À ce moment il avait pu se résigner à ces négociations et à ces délais, attendu qu'il ne s'agissait alors pour lui que d'une fantaisie, qui si charmante qu'elle lui parût, et si fort qu'elle lui tînt à coeur pouvait sans inconvénient être retardée dans sa réalisation. Un jour qu'il avait voulu faire un cadeau à madame Fourcy, elle l'avait accueilli avec des reproches, alors il avait imaginé pour vaincre une bonne fois cette résistance de lui en faire un tous les jours pendant un certain temps, jusqu'à ce qu'il l'eût réduite à rire de cette plaisanterie; et ç'avait été à cela que lui avaient servi les deux cent mille francs de Carbans; un soir il lui avait offert des boutons d'oreilles en diamants, elle s'était fâchée, sérieusement fâchée; le lendemain, il lui avait offert une bague, elle s'était fâchée encore, mais un peu moins fort; le troisième jour, quand elle l'avait vu lui mettre au poignet un bracelet, elle n'avait poussé qu'une exclamation; et le quatrième, quand il lui avait attaché un collier au cou, elle avait ri en l'embrassant tendrement.

Mais maintenant il ne pouvait plus subir ni négociations ni délais; il lui fallait l'argent tout de suite, dût-il pour l'obtenir se laisser égorger bien mieux encore que la première fois.

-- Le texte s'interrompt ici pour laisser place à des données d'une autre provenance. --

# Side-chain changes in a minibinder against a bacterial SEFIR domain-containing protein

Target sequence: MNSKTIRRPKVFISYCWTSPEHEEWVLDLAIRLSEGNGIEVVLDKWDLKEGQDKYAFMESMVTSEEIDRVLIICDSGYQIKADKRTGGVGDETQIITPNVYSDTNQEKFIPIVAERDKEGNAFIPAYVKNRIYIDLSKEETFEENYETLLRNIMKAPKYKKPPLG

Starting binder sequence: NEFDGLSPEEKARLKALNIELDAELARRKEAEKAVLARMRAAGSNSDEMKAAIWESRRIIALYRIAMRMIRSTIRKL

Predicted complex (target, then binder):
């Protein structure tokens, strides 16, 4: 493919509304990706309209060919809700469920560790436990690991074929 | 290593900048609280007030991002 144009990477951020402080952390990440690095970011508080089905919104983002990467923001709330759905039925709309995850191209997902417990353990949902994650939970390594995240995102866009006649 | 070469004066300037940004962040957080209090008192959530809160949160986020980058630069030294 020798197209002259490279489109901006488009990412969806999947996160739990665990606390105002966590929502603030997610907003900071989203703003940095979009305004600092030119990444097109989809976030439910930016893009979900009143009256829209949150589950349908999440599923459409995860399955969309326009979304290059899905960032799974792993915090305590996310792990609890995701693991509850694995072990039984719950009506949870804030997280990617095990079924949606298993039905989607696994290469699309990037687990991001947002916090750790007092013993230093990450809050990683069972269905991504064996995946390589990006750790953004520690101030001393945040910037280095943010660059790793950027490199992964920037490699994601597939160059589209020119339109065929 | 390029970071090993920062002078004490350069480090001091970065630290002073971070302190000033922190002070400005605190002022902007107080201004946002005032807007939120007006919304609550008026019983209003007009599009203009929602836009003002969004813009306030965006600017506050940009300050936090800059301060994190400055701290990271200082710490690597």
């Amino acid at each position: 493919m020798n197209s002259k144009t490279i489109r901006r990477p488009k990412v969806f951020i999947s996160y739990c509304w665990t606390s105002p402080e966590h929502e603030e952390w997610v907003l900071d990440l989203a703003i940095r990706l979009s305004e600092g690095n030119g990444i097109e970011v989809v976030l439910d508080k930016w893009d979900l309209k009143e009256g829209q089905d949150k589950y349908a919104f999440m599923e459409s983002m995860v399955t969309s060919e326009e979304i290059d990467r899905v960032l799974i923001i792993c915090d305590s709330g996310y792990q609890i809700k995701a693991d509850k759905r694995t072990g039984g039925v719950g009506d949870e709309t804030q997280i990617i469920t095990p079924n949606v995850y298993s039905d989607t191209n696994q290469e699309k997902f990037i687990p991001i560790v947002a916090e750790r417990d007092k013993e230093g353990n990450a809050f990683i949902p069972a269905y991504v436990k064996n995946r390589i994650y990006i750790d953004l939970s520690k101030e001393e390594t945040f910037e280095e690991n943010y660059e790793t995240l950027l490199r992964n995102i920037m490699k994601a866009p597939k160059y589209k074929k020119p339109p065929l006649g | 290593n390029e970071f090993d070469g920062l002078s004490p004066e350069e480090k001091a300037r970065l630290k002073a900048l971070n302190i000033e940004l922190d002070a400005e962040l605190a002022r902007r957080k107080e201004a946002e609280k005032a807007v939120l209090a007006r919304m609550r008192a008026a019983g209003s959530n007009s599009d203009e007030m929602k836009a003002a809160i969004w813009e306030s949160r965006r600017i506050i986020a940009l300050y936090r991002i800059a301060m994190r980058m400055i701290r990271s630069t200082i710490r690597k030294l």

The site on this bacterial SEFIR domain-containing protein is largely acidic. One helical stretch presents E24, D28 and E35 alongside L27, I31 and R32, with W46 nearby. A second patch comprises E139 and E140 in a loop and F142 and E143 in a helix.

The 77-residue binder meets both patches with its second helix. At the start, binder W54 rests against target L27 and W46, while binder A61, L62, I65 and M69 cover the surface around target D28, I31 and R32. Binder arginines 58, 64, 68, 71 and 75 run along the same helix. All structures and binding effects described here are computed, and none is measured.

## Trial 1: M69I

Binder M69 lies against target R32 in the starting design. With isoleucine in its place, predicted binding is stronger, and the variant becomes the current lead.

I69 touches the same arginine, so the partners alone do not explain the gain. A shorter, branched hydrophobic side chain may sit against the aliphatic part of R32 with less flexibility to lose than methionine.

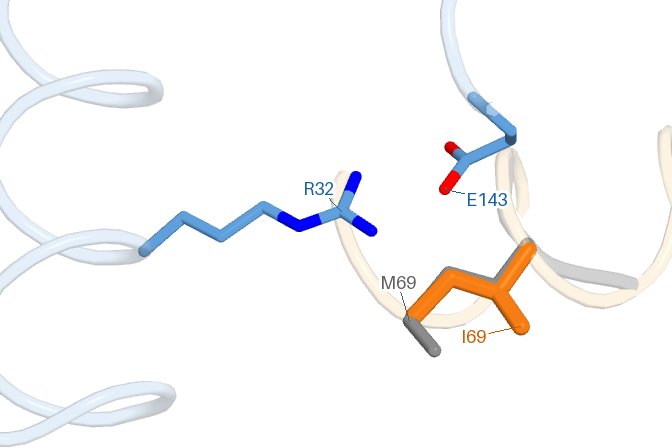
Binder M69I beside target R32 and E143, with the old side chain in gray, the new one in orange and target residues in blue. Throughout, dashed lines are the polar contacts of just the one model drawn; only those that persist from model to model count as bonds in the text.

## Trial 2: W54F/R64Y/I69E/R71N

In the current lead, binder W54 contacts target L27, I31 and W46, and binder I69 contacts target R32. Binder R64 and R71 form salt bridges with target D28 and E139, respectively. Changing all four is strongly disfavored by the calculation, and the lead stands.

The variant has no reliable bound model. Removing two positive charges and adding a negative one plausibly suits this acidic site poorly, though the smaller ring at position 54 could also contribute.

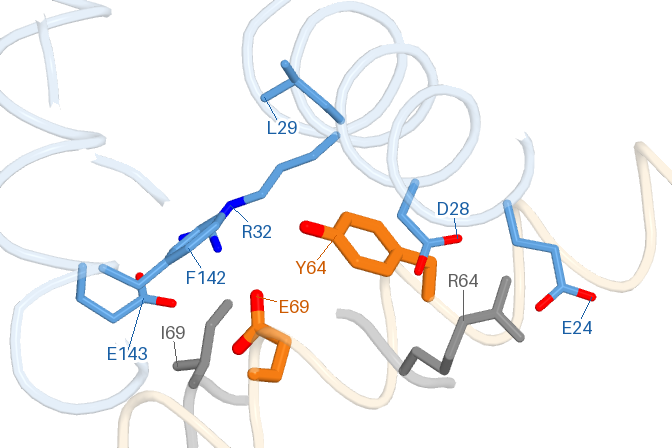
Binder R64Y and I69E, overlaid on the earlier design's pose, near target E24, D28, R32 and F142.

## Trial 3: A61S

Que lui importait le prix dont il payerait cet argent?

La seule chose qu'il vît et qui le touchât, c'était le plaisir qu'il ferait à Geneviève en lui apportant ces trois cent mille francs: «J'ai entendu ton entretien avec La Parisière.—Eh quoi!—Je sais que tu dois lui payer trois cent mille francs avant samedi…—Mais.—Ne t'inquiète pas, reste tranquille.—Cependant…—Les voilà.»

Quel coup de théâtre!

La joie qu'il allait voir dans ses yeux, l'élan avec lequel elle allait le serrer dans ses bras, ne valaient-ils pas tout l'argent du monde?

Car c'était ainsi que, décidément, il procéderait.

Tout d'abord il avait pensé à lui dire qu'elle devait rester tranquillement à Nogent pendant qu'il allait se rendre à Paris pour arranger ce prêt de trois cent mille francs; mais il avait renoncé à cette idée trop plate.

Le coup de théâtre valait mieux, il était plus original et puis il promettait des joies plus grandes.

A la vérité, ce moyen avait cela de mauvais qu'il la laissait plus longtemps livrée à l'angoisse; mais serait-elle vraiment, à l'abri de l'angoisse pendant qu'elle le saurait à Paris à la recherche de cet argent? S'il ne revenait pas tout de suite, ne s'imaginerait-elle pas qu'il n'avait pas réussi, qu'il ne pourrait pas réussir?

Le lendemain matin, il se leva donc de bonne heure, pendant que la maison était encore endormie, et il prit un des premiers trains pour Paris.